Both AR and ARS are commonly used in TCM clinics. Their combined use is a key aspect of TCM, emphasizing the dual replenishment of Qi and blood to strengthen the body’s resistance and eliminate pathogenic factors. However, despite favorable clinical outcomes, research on the individual components, particularly ARS, is relatively limited. Additionally, TCM is predominantly practiced in East Asia, with its research mainly confined to Chinese-related websites, which remains insufficient in terms of depth and scope. Moreover, studies demonstrate that AR, ARS, AS-IV, and Fa exhibit dual regulation of angiogenesis. This outcome may be attributed to differences in the extraction methods and drug formulations, although there is a lack of relevant studies. It is increasingly important to explore, utilize, monitor, and evaluate the long-term therapeutic effects of herbal multicomponent combination therapies.
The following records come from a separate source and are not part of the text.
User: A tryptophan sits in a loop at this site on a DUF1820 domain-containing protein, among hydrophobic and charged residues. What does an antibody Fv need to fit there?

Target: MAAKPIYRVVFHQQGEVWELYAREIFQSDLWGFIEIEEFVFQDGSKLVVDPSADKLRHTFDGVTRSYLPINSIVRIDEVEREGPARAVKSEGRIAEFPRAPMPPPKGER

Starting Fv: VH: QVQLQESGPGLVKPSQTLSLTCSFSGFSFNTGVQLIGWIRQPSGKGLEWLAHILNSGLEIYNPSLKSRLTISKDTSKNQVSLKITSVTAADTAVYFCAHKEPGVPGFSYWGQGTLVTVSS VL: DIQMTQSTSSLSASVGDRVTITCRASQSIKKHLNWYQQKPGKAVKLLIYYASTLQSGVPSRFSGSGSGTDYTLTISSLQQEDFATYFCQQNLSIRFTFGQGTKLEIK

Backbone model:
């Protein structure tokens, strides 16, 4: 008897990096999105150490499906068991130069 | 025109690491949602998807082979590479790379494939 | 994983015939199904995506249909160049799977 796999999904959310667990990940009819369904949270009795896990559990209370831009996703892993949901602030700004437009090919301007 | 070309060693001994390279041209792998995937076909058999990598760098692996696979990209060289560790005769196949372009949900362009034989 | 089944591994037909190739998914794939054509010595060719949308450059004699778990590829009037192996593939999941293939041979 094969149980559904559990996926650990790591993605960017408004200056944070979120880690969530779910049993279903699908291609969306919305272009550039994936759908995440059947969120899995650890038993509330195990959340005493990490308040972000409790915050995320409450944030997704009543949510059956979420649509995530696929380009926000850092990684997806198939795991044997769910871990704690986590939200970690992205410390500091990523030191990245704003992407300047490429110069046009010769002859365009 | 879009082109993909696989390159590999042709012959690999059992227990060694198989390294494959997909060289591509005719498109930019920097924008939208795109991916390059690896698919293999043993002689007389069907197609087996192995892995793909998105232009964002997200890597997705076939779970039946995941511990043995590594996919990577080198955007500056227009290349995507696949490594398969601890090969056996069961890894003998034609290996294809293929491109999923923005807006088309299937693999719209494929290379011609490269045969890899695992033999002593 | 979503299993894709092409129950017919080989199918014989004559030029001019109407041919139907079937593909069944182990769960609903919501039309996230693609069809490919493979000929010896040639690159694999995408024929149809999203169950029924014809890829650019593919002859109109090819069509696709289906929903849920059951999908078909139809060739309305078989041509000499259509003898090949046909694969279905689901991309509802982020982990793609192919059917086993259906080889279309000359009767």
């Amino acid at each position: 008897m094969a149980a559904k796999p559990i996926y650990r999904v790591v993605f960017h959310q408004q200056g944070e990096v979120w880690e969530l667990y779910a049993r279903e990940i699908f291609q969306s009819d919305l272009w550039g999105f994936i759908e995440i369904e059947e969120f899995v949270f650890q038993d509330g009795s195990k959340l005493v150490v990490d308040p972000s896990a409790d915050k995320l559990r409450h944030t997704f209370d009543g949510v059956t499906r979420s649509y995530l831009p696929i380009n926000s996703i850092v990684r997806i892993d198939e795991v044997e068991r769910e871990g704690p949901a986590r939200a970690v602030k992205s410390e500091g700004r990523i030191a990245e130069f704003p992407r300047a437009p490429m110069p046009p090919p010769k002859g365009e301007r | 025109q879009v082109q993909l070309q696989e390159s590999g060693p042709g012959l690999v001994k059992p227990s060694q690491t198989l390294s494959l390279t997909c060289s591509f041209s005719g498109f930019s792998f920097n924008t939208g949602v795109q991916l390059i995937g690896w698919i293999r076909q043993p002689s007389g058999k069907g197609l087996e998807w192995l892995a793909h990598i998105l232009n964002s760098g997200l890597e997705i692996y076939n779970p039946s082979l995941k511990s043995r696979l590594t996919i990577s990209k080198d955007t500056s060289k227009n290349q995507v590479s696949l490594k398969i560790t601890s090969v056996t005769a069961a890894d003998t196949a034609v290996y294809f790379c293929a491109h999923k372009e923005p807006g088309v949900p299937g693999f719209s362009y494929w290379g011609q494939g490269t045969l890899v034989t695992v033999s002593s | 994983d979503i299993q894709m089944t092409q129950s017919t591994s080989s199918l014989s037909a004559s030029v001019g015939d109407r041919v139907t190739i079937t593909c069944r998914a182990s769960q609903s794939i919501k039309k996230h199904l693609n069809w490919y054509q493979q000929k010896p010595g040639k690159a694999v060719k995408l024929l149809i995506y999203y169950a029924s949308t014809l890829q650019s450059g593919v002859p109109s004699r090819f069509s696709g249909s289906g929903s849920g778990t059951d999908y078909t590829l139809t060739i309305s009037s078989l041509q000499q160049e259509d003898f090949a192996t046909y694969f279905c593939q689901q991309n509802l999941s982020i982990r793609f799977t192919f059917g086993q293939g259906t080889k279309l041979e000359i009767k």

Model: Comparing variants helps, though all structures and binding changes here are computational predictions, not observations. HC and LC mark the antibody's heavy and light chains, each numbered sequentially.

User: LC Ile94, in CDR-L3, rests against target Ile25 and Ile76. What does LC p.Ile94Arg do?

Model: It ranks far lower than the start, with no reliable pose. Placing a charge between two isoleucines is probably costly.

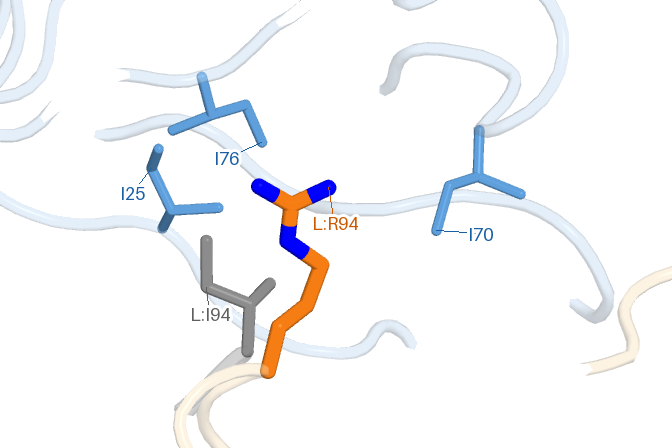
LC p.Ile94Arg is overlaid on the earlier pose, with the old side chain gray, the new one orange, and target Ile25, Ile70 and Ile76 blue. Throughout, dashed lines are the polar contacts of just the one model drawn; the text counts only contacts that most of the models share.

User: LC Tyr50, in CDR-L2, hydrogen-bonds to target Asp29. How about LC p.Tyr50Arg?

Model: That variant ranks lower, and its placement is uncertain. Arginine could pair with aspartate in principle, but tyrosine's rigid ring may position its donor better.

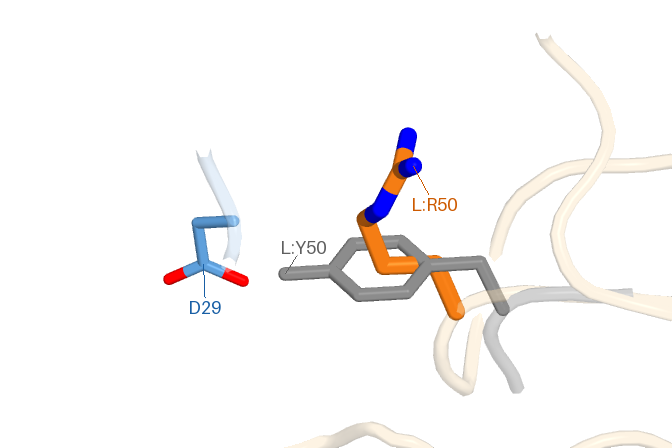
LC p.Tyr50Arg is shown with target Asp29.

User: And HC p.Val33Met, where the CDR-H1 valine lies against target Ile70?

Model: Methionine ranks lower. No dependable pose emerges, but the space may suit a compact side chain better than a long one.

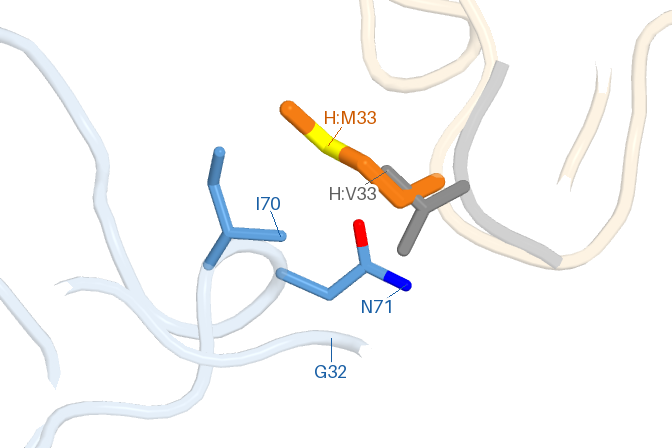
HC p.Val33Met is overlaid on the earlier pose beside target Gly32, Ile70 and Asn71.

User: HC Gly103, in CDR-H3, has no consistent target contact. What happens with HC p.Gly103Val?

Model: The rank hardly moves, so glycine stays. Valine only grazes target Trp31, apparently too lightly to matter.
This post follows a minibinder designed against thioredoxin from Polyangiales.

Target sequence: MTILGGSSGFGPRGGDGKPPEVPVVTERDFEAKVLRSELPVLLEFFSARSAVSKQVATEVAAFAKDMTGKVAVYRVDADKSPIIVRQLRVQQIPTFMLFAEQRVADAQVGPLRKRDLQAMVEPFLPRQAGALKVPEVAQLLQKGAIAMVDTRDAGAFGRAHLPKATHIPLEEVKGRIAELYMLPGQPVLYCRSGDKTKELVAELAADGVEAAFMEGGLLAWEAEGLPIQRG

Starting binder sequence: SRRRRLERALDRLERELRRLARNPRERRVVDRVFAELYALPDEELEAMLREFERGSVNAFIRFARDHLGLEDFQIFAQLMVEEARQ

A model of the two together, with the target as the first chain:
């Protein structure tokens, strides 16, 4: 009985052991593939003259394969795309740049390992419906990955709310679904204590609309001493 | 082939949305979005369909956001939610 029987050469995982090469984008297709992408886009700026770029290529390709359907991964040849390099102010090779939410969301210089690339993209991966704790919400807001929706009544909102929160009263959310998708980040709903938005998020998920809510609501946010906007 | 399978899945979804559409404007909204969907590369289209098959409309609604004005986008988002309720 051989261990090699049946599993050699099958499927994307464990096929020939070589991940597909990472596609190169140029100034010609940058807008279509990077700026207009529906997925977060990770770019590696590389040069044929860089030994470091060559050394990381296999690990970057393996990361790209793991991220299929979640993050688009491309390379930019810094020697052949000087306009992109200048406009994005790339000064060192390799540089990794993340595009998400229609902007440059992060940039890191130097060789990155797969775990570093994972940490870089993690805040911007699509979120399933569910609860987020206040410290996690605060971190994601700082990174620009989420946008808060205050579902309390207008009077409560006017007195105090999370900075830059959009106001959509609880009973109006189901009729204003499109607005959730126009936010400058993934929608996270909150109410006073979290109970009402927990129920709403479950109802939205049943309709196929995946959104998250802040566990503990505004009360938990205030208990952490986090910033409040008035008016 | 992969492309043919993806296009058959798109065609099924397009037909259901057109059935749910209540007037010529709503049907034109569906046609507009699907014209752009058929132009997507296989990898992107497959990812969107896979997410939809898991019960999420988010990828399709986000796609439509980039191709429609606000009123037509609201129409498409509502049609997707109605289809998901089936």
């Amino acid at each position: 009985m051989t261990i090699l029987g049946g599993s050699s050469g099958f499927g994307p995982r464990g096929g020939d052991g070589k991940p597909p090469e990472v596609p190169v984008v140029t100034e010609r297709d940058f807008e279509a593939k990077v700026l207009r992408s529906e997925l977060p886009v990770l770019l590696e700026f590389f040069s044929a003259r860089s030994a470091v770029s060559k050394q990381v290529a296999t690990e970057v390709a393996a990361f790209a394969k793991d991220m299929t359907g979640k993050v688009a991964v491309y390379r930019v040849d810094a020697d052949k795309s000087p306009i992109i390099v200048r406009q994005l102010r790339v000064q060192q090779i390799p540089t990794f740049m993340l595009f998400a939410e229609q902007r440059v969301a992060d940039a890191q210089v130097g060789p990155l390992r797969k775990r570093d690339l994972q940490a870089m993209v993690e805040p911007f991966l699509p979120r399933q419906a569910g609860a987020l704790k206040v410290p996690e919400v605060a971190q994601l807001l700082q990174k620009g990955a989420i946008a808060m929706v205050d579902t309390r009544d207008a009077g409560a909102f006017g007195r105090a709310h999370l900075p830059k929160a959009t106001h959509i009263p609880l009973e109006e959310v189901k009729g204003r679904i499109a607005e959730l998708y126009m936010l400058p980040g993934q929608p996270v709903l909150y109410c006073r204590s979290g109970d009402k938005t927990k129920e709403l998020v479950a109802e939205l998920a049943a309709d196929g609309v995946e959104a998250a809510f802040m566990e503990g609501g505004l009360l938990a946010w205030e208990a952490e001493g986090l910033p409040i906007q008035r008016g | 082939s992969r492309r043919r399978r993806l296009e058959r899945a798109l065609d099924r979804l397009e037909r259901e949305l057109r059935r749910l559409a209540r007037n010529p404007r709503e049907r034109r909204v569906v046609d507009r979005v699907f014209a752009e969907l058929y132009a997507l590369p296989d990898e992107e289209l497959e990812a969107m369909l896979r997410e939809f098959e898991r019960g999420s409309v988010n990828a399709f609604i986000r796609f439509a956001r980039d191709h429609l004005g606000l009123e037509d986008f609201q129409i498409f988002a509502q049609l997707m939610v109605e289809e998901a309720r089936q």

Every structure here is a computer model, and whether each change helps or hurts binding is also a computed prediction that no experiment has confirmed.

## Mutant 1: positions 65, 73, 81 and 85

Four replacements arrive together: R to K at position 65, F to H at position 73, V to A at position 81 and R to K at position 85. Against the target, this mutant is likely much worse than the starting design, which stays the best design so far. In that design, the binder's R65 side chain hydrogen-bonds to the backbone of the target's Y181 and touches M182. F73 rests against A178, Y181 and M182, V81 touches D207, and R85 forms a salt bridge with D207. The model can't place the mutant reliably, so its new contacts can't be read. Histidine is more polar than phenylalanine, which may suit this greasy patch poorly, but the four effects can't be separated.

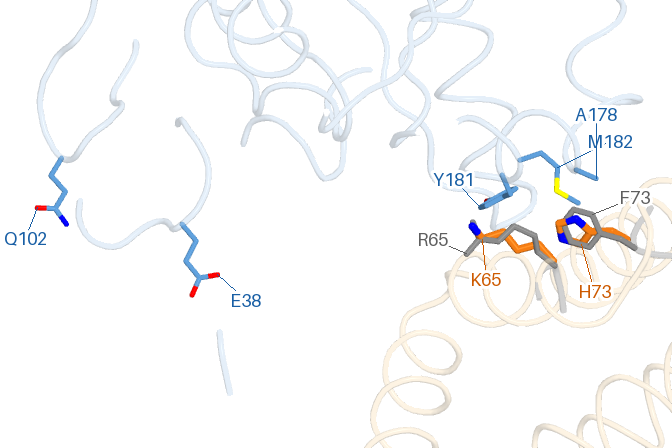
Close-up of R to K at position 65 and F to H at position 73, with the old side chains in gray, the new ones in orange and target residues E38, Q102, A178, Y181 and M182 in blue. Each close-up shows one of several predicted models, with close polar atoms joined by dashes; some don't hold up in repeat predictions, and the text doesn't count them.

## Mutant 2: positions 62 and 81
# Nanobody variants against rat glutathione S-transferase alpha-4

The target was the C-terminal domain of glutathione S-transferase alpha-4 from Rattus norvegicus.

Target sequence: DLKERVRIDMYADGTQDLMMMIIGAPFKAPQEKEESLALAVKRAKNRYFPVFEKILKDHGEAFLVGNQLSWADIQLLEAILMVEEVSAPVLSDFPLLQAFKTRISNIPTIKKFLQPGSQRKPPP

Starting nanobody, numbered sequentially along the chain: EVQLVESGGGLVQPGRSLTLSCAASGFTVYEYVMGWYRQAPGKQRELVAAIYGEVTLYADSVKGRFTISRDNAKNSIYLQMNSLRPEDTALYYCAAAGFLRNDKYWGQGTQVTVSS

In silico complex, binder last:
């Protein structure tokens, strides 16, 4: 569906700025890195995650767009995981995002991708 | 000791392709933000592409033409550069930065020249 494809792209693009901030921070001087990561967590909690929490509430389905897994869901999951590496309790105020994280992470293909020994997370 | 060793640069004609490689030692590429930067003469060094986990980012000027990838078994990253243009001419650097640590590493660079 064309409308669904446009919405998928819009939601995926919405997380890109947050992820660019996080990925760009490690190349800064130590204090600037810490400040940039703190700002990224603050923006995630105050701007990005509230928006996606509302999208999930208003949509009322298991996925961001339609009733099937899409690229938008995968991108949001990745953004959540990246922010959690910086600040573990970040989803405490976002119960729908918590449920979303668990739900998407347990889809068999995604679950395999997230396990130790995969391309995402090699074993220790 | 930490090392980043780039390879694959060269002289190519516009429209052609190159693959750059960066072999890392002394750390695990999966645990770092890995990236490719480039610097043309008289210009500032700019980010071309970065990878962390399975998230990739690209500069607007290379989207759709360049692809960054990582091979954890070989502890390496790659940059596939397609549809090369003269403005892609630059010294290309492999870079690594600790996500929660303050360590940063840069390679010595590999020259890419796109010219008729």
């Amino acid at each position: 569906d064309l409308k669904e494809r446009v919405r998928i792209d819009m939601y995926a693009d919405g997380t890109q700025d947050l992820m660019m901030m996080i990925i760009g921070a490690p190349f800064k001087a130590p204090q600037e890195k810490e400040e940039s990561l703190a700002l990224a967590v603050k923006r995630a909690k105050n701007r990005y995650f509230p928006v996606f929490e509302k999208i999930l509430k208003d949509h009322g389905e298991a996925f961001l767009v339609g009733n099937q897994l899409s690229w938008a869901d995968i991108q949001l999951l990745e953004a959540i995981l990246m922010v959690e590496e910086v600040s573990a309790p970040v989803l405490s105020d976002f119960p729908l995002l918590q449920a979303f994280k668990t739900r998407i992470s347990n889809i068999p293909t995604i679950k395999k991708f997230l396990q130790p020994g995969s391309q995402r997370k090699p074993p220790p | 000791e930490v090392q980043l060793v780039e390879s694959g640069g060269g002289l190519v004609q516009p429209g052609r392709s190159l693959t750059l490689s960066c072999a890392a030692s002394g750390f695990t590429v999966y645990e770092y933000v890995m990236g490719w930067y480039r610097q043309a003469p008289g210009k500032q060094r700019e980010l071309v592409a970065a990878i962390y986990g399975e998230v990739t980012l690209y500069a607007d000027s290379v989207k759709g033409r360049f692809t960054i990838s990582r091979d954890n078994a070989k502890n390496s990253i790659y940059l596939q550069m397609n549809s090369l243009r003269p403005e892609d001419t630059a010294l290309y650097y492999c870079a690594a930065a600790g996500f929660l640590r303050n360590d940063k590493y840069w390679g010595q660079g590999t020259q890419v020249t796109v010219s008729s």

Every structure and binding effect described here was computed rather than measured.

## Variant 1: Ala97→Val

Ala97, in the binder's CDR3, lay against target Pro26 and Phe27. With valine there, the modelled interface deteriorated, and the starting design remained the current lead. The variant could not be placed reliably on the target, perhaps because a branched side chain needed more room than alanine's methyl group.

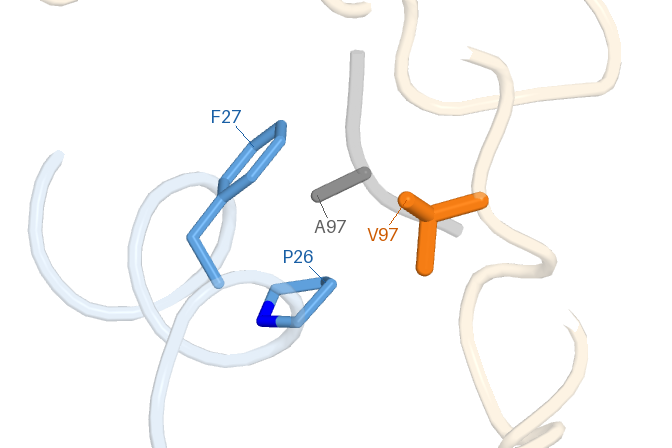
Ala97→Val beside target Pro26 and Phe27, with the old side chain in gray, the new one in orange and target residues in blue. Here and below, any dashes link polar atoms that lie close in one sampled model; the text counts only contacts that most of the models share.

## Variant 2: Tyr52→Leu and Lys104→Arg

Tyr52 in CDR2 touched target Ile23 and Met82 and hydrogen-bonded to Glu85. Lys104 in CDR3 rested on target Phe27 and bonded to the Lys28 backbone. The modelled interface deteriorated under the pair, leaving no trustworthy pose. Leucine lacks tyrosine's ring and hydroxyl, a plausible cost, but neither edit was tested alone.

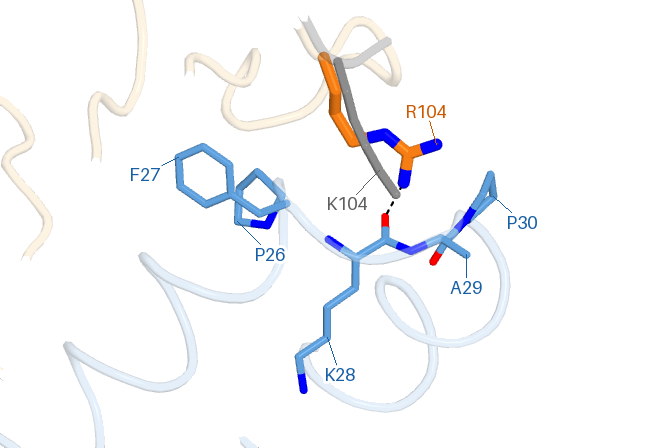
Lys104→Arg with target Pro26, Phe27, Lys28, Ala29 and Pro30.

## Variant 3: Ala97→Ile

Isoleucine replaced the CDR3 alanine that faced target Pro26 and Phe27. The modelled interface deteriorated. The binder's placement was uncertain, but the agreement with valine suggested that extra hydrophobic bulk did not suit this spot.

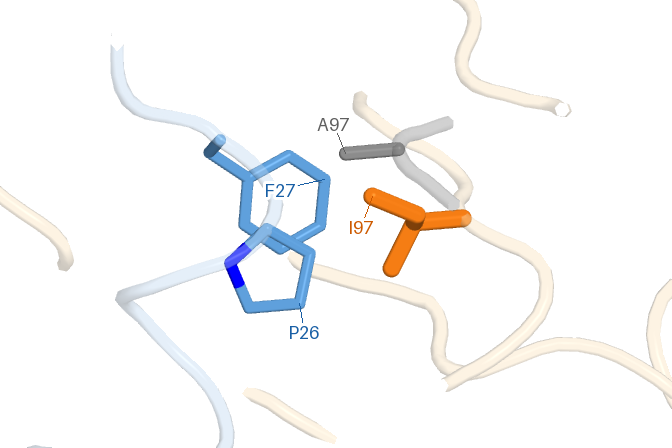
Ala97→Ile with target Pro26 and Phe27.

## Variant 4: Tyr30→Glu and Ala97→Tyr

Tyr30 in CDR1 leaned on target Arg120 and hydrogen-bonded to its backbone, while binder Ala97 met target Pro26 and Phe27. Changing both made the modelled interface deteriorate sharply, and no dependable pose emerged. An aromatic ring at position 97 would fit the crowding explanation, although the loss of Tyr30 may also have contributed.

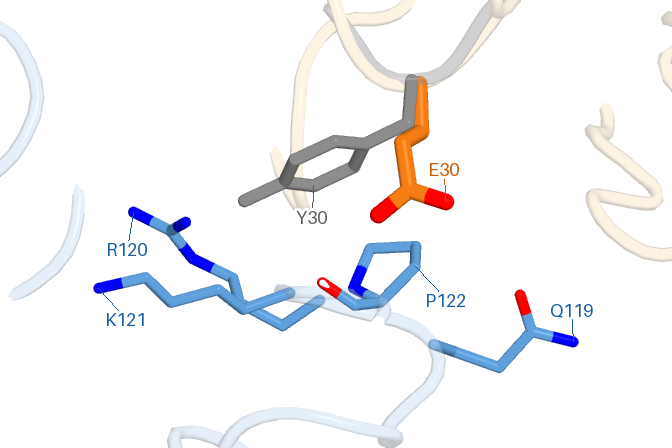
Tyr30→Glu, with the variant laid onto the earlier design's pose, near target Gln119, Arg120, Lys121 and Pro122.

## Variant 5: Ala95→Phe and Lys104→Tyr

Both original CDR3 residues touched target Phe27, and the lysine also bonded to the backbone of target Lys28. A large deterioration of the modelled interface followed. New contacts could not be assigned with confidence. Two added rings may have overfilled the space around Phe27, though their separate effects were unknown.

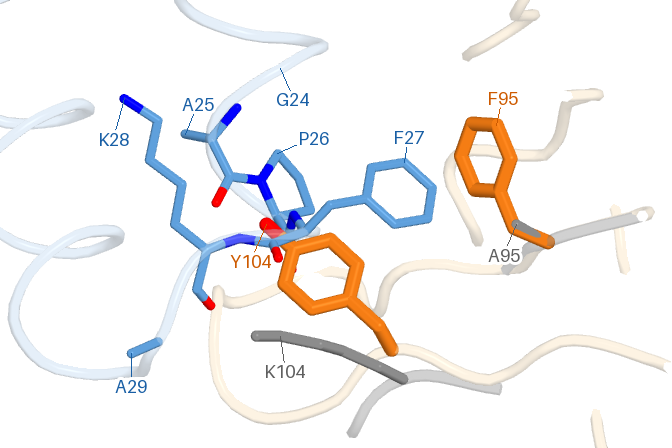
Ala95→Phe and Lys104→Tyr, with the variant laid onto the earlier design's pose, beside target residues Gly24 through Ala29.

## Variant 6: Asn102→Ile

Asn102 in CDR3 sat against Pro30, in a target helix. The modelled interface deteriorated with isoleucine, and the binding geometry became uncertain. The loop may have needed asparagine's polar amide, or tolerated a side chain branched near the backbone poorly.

Cutting-edge methodologies such as Panoramic Pathological Tissue Detection, High Performance Liquid Chromatography-Mass Spectrometry (HPLC-MS), and Blood Component Analysis will provide deeper insights into the active constituents of TCM and the overall physiological processes involved. Despite the current constraints of these technologies, their development promises a more comprehensive, multidimensional assessment of TCM.